— Но если я сам буду отмывать нечисть, как смогу считать себя ее Богом? То же самое будет, что в Раю у Батюшки моего Абсолютного! Потом они и вовсе забьют меня камнями, — ответил Дьявол, ухмыльнувшись. — Что отличает Бога от обычного человека? Бог — он гордый, никому не угождает — и проклясть может… Возьми Интернациональных Спасителей: пили, изводили деревья, наслаждались женщинами, приворовывали — и открылись как мученики. Палками не дрались, зато побивали проклятием. И вот он Бог, готовенький, с пылу, с жару… Честное слово, я уж и не знаю, как помазать себя еще, чтобы зазвучать во всех хвалебных молитвах!
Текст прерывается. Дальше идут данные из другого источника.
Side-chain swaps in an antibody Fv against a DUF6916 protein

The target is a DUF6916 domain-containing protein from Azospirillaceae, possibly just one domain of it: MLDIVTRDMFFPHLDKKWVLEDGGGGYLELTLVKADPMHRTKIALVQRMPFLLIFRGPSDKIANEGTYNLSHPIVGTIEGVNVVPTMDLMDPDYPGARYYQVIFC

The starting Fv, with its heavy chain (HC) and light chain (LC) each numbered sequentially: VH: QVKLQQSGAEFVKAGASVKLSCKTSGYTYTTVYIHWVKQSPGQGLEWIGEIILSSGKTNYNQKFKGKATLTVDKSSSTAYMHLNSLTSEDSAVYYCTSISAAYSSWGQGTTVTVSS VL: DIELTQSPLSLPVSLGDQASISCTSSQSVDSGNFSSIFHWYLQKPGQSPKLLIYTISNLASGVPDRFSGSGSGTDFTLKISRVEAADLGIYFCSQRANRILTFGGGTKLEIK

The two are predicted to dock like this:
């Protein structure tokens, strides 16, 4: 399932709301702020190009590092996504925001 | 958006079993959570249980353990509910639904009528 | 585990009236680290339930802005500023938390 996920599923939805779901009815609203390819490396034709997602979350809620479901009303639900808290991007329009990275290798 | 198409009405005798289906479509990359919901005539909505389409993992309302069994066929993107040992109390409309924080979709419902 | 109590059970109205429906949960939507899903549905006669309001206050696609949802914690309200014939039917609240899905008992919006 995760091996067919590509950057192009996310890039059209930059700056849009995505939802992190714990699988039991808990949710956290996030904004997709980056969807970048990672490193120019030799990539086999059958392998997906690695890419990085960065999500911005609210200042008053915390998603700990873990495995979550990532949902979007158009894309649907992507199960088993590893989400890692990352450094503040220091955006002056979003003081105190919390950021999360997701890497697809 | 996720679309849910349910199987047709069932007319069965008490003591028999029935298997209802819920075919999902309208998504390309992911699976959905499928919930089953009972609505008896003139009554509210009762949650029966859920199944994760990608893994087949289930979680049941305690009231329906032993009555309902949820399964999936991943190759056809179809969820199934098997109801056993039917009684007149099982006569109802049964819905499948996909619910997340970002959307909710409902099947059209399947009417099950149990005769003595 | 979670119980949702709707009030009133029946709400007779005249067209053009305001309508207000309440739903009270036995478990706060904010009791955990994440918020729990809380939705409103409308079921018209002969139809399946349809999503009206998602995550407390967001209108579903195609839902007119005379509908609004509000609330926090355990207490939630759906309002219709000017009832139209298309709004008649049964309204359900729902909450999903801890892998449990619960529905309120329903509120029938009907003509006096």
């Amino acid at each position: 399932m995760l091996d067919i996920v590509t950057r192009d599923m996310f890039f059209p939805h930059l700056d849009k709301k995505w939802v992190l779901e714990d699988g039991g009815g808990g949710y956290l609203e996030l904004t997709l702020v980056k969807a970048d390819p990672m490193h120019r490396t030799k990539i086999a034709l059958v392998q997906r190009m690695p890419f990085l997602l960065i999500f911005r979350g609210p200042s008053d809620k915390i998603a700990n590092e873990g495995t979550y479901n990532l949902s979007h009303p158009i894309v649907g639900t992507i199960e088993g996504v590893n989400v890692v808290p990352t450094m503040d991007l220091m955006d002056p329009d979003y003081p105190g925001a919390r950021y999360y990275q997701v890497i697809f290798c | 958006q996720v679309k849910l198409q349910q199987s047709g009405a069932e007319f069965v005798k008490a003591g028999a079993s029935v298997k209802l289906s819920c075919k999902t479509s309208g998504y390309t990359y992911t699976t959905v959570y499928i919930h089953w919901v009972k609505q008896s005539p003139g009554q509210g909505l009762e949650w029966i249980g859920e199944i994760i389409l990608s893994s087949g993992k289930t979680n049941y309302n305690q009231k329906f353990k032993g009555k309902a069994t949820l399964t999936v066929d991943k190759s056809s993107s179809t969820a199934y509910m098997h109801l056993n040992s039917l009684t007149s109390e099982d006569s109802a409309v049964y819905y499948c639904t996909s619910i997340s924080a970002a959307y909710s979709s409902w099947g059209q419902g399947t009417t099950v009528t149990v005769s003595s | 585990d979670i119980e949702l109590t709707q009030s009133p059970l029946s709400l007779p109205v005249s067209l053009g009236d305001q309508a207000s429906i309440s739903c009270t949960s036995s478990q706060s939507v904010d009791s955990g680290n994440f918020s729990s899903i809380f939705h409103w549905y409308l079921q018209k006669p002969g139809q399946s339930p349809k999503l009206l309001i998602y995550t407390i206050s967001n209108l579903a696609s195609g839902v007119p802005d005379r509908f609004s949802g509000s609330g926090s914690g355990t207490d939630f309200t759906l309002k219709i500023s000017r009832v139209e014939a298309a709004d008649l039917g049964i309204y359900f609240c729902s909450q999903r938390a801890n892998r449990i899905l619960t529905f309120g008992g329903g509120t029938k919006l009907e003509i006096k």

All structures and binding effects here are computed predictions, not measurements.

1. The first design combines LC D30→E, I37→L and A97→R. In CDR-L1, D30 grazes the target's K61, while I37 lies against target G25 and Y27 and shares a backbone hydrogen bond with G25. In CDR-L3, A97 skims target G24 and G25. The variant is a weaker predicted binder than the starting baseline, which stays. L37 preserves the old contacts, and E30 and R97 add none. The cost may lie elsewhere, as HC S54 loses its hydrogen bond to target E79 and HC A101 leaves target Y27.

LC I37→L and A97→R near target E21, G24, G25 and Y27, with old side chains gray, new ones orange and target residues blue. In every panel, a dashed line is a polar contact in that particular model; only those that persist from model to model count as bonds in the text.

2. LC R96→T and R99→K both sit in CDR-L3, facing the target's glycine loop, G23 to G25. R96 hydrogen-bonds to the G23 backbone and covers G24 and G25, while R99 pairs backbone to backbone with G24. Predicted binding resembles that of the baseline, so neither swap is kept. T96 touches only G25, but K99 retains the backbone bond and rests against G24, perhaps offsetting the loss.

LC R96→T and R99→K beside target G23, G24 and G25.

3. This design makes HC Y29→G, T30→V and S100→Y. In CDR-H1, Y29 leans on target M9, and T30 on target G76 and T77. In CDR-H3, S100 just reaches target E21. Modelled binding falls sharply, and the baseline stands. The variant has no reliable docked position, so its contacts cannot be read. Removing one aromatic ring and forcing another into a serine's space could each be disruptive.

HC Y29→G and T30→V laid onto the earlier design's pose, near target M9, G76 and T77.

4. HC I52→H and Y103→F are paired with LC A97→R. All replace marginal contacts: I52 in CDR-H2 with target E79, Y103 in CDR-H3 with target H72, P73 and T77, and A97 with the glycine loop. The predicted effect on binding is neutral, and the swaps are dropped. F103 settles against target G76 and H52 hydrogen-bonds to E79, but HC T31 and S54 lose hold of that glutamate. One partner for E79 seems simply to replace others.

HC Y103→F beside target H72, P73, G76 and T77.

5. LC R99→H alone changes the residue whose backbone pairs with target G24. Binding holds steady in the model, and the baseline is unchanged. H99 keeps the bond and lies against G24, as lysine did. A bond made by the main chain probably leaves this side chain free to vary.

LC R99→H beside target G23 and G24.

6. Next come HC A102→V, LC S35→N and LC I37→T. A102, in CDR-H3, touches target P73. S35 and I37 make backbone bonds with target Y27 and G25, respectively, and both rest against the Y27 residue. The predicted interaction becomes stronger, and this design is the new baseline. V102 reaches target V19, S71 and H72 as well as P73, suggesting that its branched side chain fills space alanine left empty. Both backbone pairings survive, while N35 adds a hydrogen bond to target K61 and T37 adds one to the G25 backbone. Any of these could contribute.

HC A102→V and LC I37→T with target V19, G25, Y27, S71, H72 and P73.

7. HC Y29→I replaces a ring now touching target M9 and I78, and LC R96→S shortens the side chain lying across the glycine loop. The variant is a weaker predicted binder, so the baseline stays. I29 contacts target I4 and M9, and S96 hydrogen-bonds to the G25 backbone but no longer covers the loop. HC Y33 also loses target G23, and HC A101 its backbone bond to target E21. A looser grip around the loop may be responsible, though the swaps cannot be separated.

Меньшее из зол был бы я, и худшее человека ждет впереди — такой масштабности тех же проклятий ни у одного Спасителя нет!
— Дело у них есть, а тела нет, — отшутилась Манька, понимая, что умно отшутилась, будто подсказал кто. — Ладно уж, справлюсь! — сказала она, представив, что ее друг станет менее значимым, чем он считал сам себя.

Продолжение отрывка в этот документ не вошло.